WORK TO BE COMPLETED: Scan the entries and copy each line where the word "Advisor" is present.

GIVEN RECORDS:
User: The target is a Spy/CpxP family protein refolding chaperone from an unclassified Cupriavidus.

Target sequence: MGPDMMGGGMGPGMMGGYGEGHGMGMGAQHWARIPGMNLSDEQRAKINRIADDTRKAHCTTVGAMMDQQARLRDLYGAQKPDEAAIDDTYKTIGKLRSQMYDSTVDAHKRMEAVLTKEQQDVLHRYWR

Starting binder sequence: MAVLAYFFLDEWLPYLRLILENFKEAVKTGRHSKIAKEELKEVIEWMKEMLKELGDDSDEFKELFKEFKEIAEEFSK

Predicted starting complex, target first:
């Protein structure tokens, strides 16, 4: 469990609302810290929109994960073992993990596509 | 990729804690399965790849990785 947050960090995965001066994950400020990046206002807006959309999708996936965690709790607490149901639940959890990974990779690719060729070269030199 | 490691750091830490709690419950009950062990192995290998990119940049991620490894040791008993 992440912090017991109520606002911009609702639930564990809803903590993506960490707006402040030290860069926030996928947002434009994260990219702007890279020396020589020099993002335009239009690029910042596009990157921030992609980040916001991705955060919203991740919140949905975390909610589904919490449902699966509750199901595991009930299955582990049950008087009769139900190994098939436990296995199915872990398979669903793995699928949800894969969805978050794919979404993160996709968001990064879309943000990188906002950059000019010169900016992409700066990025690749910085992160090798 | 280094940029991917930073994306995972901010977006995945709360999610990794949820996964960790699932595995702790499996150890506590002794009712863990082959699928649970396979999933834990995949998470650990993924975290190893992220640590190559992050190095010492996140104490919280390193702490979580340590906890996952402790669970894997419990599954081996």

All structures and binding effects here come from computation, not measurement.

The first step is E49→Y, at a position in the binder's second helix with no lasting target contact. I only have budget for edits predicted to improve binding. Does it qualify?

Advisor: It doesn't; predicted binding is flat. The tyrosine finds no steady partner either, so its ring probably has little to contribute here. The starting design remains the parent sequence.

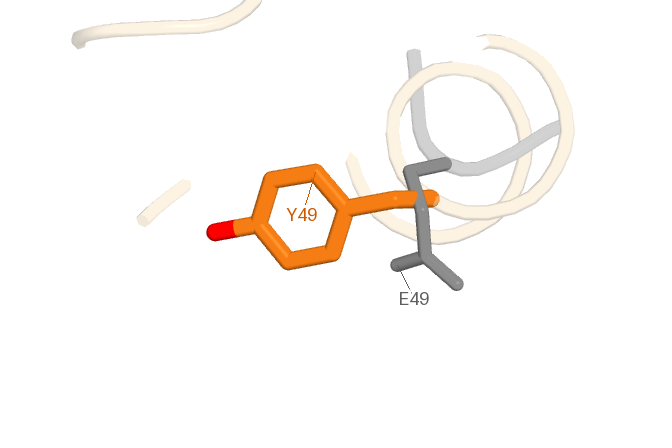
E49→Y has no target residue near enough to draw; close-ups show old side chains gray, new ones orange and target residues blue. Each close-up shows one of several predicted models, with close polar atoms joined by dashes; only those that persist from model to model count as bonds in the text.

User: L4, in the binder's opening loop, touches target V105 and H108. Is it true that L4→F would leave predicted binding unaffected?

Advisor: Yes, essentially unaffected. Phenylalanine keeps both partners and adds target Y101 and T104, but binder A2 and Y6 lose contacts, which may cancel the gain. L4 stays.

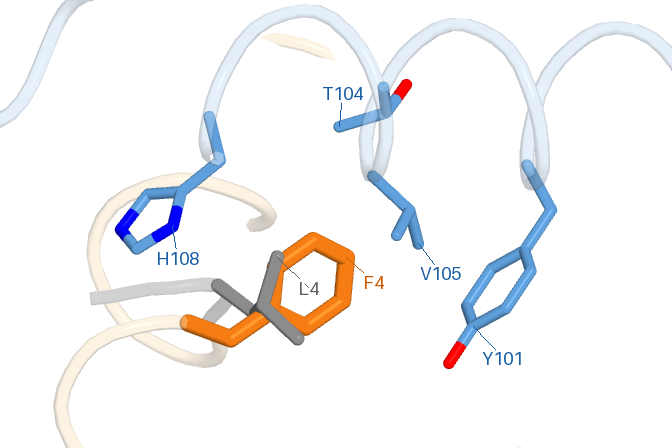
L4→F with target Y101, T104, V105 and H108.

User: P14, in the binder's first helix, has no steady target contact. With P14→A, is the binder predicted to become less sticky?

EXERCISE SOLUTION:
Advisor: It doesn't; predicted binding is flat. The tyrosine finds no steady partner either, so its ring probably has little to contribute here. The starting design remains the parent sequence.
Advisor: Yes, essentially unaffected. Phenylalanine keeps both partners and adds target Y101 and T104, but binder A2 and Y6 lose contacts, which may cancel the gain. L4 stays.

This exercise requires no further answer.